EXERCISE INSTRUCTIONS
If a record contains a picture, leave the picture out and transcribe everything else exactly.

* * * * * * *

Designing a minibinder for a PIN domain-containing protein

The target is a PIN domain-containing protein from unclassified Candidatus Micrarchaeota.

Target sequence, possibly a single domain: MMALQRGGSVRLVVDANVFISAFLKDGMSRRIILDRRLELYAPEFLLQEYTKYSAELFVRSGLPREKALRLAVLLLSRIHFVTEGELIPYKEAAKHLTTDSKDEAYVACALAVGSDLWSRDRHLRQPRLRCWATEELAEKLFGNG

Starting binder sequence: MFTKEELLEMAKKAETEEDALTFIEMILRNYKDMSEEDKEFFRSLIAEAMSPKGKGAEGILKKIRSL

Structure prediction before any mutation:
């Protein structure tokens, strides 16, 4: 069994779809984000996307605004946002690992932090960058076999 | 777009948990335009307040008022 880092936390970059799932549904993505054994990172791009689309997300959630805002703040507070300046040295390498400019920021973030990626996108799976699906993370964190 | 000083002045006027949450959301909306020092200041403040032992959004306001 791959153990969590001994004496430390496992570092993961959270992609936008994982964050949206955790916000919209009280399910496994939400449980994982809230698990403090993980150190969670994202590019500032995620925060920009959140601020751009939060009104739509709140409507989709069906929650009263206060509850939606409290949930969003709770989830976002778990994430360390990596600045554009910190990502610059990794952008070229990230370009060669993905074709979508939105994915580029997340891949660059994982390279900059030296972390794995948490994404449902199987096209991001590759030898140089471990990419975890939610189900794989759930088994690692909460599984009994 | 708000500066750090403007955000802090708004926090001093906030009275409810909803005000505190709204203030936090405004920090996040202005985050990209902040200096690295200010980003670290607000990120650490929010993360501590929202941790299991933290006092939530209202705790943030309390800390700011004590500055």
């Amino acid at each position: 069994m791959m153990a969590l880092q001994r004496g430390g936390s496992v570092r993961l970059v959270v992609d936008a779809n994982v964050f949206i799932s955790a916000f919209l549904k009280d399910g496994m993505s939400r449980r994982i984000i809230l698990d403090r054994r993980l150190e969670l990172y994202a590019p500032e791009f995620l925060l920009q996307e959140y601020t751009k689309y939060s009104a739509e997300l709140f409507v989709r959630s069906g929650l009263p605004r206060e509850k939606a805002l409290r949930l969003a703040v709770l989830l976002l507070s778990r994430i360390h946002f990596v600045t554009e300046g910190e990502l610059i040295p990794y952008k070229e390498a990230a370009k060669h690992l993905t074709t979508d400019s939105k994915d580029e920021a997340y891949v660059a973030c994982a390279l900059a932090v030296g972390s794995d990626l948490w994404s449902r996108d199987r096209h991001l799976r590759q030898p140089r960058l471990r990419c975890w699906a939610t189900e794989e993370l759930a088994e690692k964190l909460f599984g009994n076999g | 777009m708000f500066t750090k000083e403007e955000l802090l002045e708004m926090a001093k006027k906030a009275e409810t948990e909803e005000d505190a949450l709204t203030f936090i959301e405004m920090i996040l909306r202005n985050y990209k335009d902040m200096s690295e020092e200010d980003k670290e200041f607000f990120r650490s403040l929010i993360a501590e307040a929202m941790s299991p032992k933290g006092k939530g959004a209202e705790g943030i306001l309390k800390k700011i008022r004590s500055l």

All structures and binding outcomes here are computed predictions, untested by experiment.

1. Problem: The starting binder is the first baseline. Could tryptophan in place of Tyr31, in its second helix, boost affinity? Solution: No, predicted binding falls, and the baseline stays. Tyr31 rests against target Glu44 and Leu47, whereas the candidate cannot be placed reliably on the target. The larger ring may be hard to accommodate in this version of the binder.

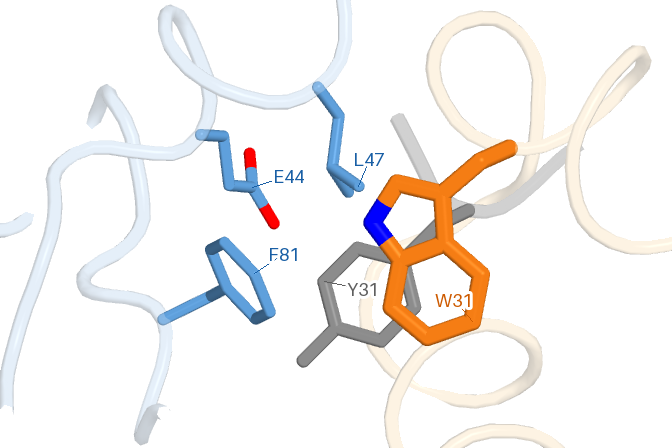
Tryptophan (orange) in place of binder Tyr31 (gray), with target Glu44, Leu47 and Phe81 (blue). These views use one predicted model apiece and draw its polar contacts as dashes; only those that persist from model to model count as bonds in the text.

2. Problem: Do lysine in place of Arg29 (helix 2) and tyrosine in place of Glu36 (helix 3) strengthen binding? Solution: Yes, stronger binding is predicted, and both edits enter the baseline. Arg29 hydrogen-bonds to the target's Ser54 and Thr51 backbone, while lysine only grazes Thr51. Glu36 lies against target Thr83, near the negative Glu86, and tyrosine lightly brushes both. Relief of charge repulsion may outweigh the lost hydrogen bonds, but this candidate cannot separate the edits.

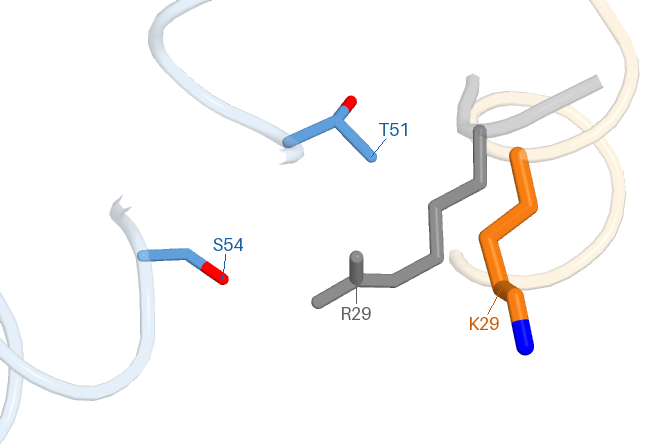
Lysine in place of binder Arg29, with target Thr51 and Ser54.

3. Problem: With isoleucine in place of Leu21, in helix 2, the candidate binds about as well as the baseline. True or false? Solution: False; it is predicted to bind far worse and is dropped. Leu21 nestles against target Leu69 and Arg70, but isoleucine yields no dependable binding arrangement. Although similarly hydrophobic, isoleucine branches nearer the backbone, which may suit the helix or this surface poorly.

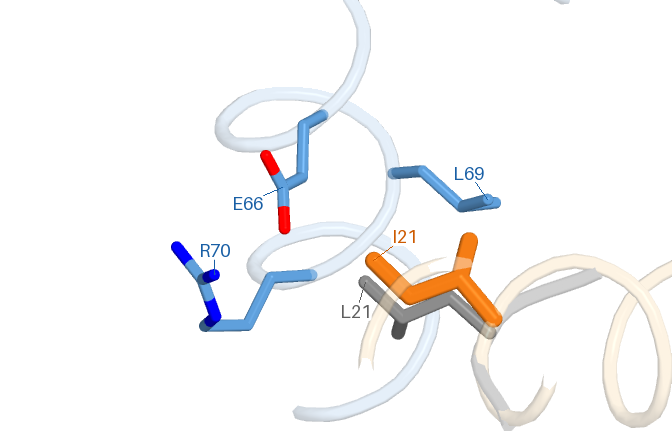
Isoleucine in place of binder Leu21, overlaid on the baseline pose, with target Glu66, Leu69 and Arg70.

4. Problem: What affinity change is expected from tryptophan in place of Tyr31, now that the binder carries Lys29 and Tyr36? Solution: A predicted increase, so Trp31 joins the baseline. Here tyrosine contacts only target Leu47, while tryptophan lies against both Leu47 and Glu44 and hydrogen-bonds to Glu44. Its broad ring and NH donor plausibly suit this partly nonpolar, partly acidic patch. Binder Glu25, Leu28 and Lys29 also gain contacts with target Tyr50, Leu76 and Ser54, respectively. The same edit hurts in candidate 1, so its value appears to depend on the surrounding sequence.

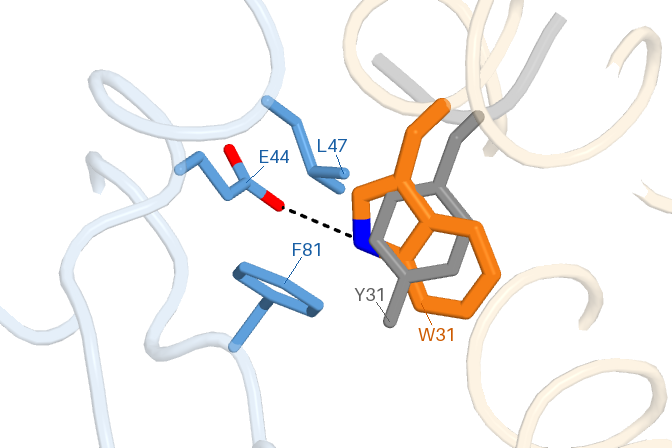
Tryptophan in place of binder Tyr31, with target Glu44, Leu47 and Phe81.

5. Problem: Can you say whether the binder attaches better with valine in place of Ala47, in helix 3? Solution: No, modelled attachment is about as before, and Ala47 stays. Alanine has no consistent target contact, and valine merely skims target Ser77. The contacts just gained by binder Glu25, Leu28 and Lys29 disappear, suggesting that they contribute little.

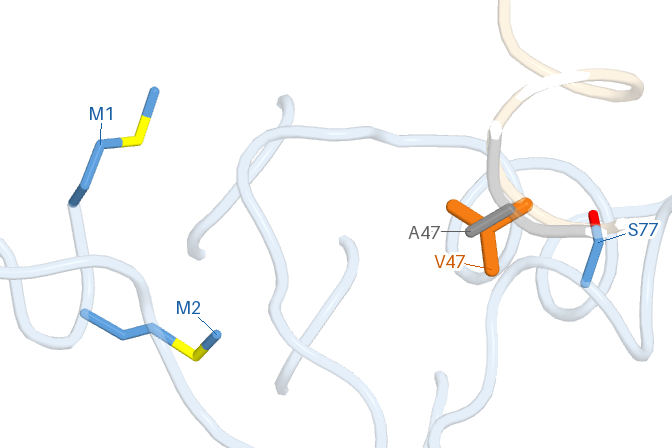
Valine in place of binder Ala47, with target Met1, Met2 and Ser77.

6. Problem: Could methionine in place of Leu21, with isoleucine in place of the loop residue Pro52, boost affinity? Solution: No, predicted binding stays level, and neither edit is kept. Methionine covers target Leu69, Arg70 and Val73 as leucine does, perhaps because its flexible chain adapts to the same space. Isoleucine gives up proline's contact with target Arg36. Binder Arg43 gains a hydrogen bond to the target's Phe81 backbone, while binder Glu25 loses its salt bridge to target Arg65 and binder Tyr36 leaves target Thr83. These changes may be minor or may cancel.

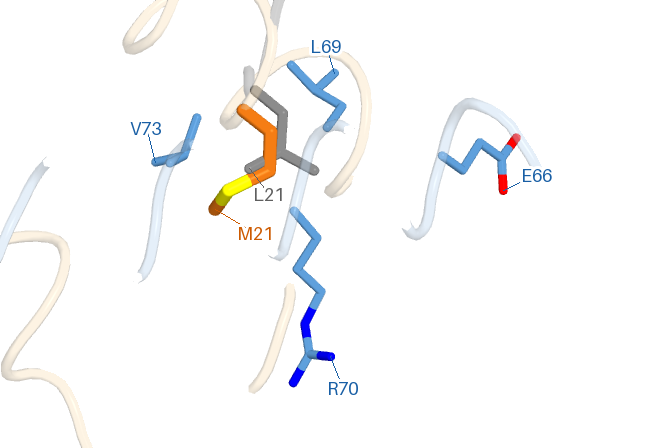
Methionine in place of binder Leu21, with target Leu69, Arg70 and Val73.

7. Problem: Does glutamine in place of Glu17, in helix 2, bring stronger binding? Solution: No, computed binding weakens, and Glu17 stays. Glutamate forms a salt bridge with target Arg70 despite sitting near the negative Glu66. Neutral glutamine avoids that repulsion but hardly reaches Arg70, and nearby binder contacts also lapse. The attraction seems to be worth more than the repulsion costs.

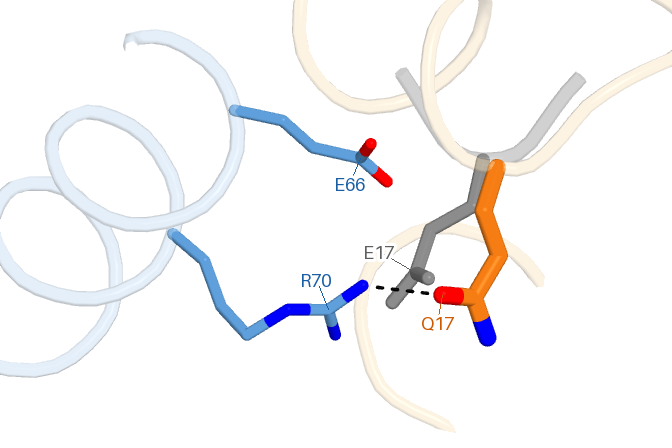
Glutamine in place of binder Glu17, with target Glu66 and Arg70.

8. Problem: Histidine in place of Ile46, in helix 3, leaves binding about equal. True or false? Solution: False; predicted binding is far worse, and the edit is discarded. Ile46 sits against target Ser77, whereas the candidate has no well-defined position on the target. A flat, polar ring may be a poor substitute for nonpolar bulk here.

* * * * * * *

ANSWER
Designing a minibinder for a PIN domain-containing protein

The target is a PIN domain-containing protein from unclassified Candidatus Micrarchaeota.

Target sequence, possibly a single domain: MMALQRGGSVRLVVDANVFISAFLKDGMSRRIILDRRLELYAPEFLLQEYTKYSAELFVRSGLPREKALRLAVLLLSRIHFVTEGELIPYKEAAKHLTTDSKDEAYVACALAVGSDLWSRDRHLRQPRLRCWATEELAEKLFGNG

Starting binder sequence: MFTKEELLEMAKKAETEEDALTFIEMILRNYKDMSEEDKEFFRSLIAEAMSPKGKGAEGILKKIRSL

Structure prediction before any mutation:
């Protein structure tokens, strides 16, 4: 069994779809984000996307605004946002690992932090960058076999 | 777009948990335009307040008022 880092936390970059799932549904993505054994990172791009689309997300959630805002703040507070300046040295390498400019920021973030990626996108799976699906993370964190 | 000083002045006027949450959301909306020092200041403040032992959004306001 791959153990969590001994004496430390496992570092993961959270992609936008994982964050949206955790916000919209009280399910496994939400449980994982809230698990403090993980150190969670994202590019500032995620925060920009959140601020751009939060009104739509709140409507989709069906929650009263206060509850939606409290949930969003709770989830976002778990994430360390990596600045554009910190990502610059990794952008070229990230370009060669993905074709979508939105994915580029997340891949660059994982390279900059030296972390794995948490994404449902199987096209991001590759030898140089471990990419975890939610189900794989759930088994690692909460599984009994 | 708000500066750090403007955000802090708004926090001093906030009275409810909803005000505190709204203030936090405004920090996040202005985050990209902040200096690295200010980003670290607000990120650490929010993360501590929202941790299991933290006092939530209202705790943030309390800390700011004590500055």
């Amino acid at each position: 069994m791959m153990a969590l880092q001994r004496g430390g936390s496992v570092r993961l970059v959270v992609d936008a779809n994982v964050f949206i799932s955790a916000f919209l549904k009280d399910g496994m993505s939400r449980r994982i984000i809230l698990d403090r054994r993980l150190e969670l990172y994202a590019p500032e791009f995620l925060l920009q996307e959140y601020t751009k689309y939060s009104a739509e997300l709140f409507v989709r959630s069906g929650l009263p605004r206060e509850k939606a805002l409290r949930l969003a703040v709770l989830l976002l507070s778990r994430i360390h946002f990596v600045t554009e300046g910190e990502l610059i040295p990794y952008k070229e390498a990230a370009k060669h690992l993905t074709t979508d400019s939105k994915d580029e920021a997340y891949v660059a973030c994982a390279l900059a932090v030296g972390s794995d990626l948490w994404s449902r996108d199987r096209h991001l799976r590759q030898p140089r960058l471990r990419c975890w699906a939610t189900e794989e993370l759930a088994e690692k964190l909460f599984g009994n076999g | 777009m708000f500066t750090k000083e403007e955000l802090l002045e708004m926090a001093k006027k906030a009275e409810t948990e909803e005000d505190a949450l709204t203030f936090i959301e405004m920090i996040l909306r202005n985050y990209k335009d902040m200096s690295e020092e200010d980003k670290e200041f607000f990120r650490s403040l929010i993360a501590e307040a929202m941790s299991p032992k933290g006092k939530g959004a209202e705790g943030i306001l309390k800390k700011i008022r004590s500055l």

All structures and binding outcomes here are computed predictions, untested by experiment.

1. Problem: The starting binder is the first baseline. Could tryptophan in place of Tyr31, in its second helix, boost affinity? Solution: No, predicted binding falls, and the baseline stays. Tyr31 rests against target Glu44 and Leu47, whereas the candidate cannot be placed reliably on the target. The larger ring may be hard to accommodate in this version of the binder.

Tryptophan (orange) in place of binder Tyr31 (gray), with target Glu44, Leu47 and Phe81 (blue). These views use one predicted model apiece and draw its polar contacts as dashes; only those that persist from model to model count as bonds in the text.

2. Problem: Do lysine in place of Arg29 (helix 2) and tyrosine in place of Glu36 (helix 3) strengthen binding? Solution: Yes, stronger binding is predicted, and both edits enter the baseline. Arg29 hydrogen-bonds to the target's Ser54 and Thr51 backbone, while lysine only grazes Thr51. Glu36 lies against target Thr83, near the negative Glu86, and tyrosine lightly brushes both. Relief of charge repulsion may outweigh the lost hydrogen bonds, but this candidate cannot separate the edits.

Lysine in place of binder Arg29, with target Thr51 and Ser54.

3. Problem: With isoleucine in place of Leu21, in helix 2, the candidate binds about as well as the baseline. True or false? Solution: False; it is predicted to bind far worse and is dropped. Leu21 nestles against target Leu69 and Arg70, but isoleucine yields no dependable binding arrangement. Although similarly hydrophobic, isoleucine branches nearer the backbone, which may suit the helix or this surface poorly.

Isoleucine in place of binder Leu21, overlaid on the baseline pose, with target Glu66, Leu69 and Arg70.

4. Problem: What affinity change is expected from tryptophan in place of Tyr31, now that the binder carries Lys29 and Tyr36? Solution: A predicted increase, so Trp31 joins the baseline. Here tyrosine contacts only target Leu47, while tryptophan lies against both Leu47 and Glu44 and hydrogen-bonds to Glu44. Its broad ring and NH donor plausibly suit this partly nonpolar, partly acidic patch. Binder Glu25, Leu28 and Lys29 also gain contacts with target Tyr50, Leu76 and Ser54, respectively. The same edit hurts in candidate 1, so its value appears to depend on the surrounding sequence.

Tryptophan in place of binder Tyr31, with target Glu44, Leu47 and Phe81.

5. Problem: Can you say whether the binder attaches better with valine in place of Ala47, in helix 3? Solution: No, modelled attachment is about as before, and Ala47 stays. Alanine has no consistent target contact, and valine merely skims target Ser77. The contacts just gained by binder Glu25, Leu28 and Lys29 disappear, suggesting that they contribute little.

Valine in place of binder Ala47, with target Met1, Met2 and Ser77.

6. Problem: Could methionine in place of Leu21, with isoleucine in place of the loop residue Pro52, boost affinity? Solution: No, predicted binding stays level, and neither edit is kept. Methionine covers target Leu69, Arg70 and Val73 as leucine does, perhaps because its flexible chain adapts to the same space. Isoleucine gives up proline's contact with target Arg36. Binder Arg43 gains a hydrogen bond to the target's Phe81 backbone, while binder Glu25 loses its salt bridge to target Arg65 and binder Tyr36 leaves target Thr83. These changes may be minor or may cancel.

Methionine in place of binder Leu21, with target Leu69, Arg70 and Val73.

7. Problem: Does glutamine in place of Glu17, in helix 2, bring stronger binding? Solution: No, computed binding weakens, and Glu17 stays. Glutamate forms a salt bridge with target Arg70 despite sitting near the negative Glu66. Neutral glutamine avoids that repulsion but hardly reaches Arg70, and nearby binder contacts also lapse. The attraction seems to be worth more than the repulsion costs.

Glutamine in place of binder Glu17, with target Glu66 and Arg70.

8. Problem: Histidine in place of Ile46, in helix 3, leaves binding about equal. True or false? Solution: False; predicted binding is far worse, and the edit is discarded. Ile46 sits against target Ser77, whereas the candidate has no well-defined position on the target. A flat, polar ring may be a poor substitute for nonpolar bulk here.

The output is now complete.